The coolest thing about it for me was getting to meet a whole bunch of folks in the flesh I only knew virtually, from participating on APUG (http://www.apug.org), Large Format Photography (http://www.largeformatphotography.info/forum), and Rangefinder Forum (http://www.rangefinderforum.com). Some of them I’ve known as virtual beings for nearly a decade. Everyone attending was just terrific, and I can’t think of a single conversation that was anything other than interesting or a person who was anything other than energizing to talk to. We had some really fantastic photographers give demonstrations of their work, like Judy Sherrod showing off her homemade 20×24 wet plate pinhole cameras and the accompanying alumitypes she made with it – WOW. Talk about inspirational – here was someone who was told “no, it can’t be done”, decided that no was not an acceptable answer, and proved the naysayers wrong. She shot wet plate pinhole photos of the beach and ocean at Pass Christian, Mississippi, coating her giant plates at home, driving to the beach, setting up, exposing, driving back and processing the plates all within a half hour span – pretty amazing considering that her exposures were 7-10 minutes each!

Judy Sherrod's Pinhole Camera
Judy Sherrod’s Pinhole Camera

EDIT:

I received the following note from Judy Sherrod clarifying the information about the wet plate pinhole work:

The 20×20 pinhole cameras are made to shoot wet-plate collodion plates in a collaboration with S.Gayle Stevens. Gayle is the collodion artist. I am not. I make the boxes.
I live in Texas, she lives outside of Chicago, and we work from a darkroom in Pass Christian, Mississippi. It’s a long commute for each of us!
We coat the plate in the darkroom, put the plate in the camera, put the camera in the car, jump in and drive to the beach, where the exposures are made.
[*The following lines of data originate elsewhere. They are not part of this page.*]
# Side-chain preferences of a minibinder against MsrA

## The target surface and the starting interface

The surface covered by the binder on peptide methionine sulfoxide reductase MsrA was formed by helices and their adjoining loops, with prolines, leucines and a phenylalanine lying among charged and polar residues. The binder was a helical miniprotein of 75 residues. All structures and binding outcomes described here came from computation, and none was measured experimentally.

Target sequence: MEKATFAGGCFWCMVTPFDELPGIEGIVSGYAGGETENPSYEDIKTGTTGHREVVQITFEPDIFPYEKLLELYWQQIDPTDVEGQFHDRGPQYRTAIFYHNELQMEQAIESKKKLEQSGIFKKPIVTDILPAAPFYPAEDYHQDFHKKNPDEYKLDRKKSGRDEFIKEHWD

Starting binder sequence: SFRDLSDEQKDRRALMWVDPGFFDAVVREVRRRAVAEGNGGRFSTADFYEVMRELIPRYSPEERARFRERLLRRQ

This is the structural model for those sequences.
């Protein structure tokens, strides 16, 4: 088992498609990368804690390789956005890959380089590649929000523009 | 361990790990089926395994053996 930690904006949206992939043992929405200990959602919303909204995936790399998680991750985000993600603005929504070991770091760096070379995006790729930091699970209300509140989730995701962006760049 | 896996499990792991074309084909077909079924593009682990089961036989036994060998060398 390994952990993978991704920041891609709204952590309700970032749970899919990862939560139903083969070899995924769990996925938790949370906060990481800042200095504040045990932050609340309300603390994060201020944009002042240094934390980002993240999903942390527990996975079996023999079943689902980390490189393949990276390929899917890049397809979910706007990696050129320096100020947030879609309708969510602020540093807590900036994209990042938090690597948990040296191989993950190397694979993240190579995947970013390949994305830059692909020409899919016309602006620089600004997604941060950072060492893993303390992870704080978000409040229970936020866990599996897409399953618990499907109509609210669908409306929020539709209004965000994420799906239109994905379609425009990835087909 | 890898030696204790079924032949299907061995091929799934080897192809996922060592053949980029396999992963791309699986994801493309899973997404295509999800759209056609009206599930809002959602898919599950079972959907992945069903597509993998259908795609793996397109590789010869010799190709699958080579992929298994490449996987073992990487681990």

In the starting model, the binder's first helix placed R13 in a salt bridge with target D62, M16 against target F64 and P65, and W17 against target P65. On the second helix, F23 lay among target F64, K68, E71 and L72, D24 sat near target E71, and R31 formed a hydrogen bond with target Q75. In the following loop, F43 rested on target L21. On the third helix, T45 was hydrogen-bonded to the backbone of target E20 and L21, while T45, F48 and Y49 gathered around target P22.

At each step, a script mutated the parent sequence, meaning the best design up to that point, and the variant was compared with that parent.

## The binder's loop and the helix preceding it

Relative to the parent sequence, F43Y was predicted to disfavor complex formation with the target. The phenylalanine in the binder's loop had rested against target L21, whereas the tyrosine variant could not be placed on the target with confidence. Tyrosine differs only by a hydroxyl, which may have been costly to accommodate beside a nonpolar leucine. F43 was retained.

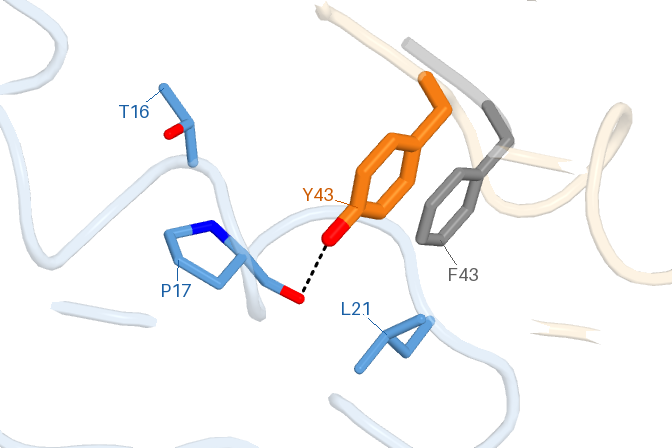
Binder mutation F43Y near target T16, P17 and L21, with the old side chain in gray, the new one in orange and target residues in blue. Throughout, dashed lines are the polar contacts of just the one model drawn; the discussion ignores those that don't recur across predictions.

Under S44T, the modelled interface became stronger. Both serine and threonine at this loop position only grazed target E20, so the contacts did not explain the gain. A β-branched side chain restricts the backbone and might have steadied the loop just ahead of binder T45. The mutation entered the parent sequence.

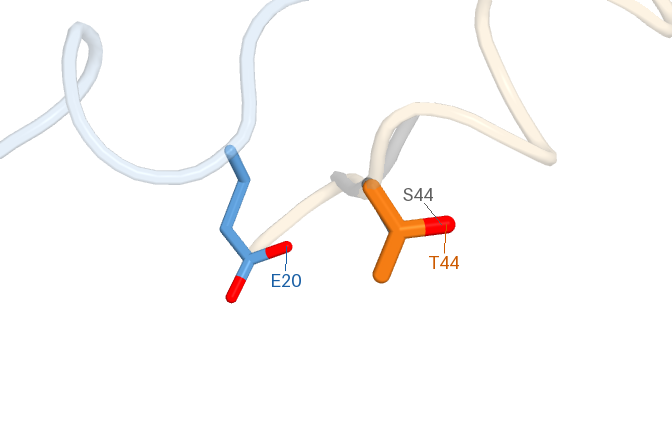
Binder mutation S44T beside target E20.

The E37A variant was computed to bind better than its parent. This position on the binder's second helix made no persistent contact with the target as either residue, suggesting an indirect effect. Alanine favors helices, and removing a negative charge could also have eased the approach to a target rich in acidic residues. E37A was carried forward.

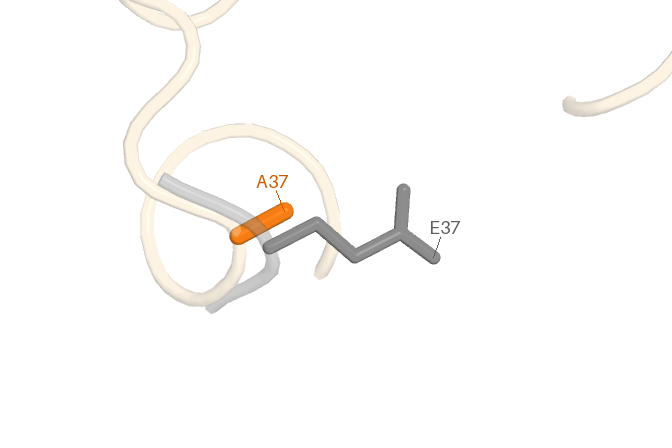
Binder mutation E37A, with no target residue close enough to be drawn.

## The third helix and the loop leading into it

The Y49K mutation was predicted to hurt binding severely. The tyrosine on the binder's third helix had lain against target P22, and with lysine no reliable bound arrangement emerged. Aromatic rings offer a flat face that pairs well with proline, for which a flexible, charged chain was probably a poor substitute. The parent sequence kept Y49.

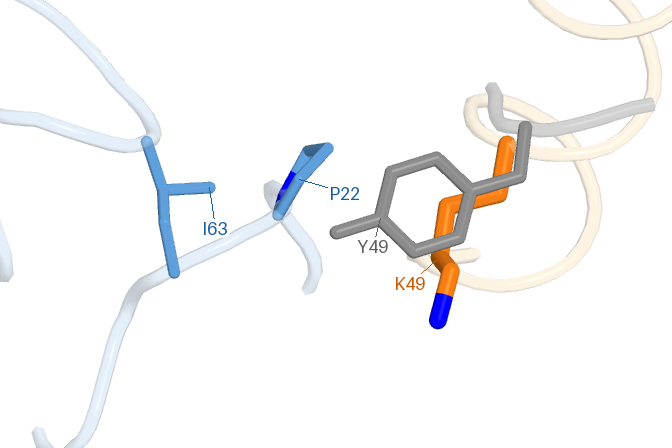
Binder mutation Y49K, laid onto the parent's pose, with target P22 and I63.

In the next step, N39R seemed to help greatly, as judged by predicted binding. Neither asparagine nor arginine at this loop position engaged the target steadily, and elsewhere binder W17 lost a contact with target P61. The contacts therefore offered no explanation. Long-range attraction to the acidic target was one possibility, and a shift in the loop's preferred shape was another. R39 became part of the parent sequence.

Most exposures are about three minutes. Then we put the camera back in the car and return to the darkroom for processing.
Thank you for writing about this project. It has turned into a dream come true for me. I can’t wait to see what happens next!

looks like I got a couple facts turned around in my head! Thanks, Judy for the clarification!

This is a preliminary set of photos of the people attending Photostock – there were nearly 70 people participating throughout the week, and I’m sure there were some I barely saw let alone got to meet and talk with.

Alex L and Friend
Alex L and Friend
Alex L and Ken Johnson
Alex L and Ken Johnson
Andrew Moxom Making a Wet Plate Portrait
Andrew Moxom Making a Wet Plate Portrait
Bruce Barlow, with a Richard Ritter Camera
Bruce Barlow, with a Richard Ritter Camera
Dorothy Kloss
Dorothy Kloss
David (Ike) Eisenlord and Jamie Young
David (Ike) Eisenlord and Jamie Young
Kerik Kouklis at Lunch
Kerik Kouklis at Lunch
Kris Johnson
Kris Johnson

I’ll have a whole lot more to show once I get all my b/w film developed.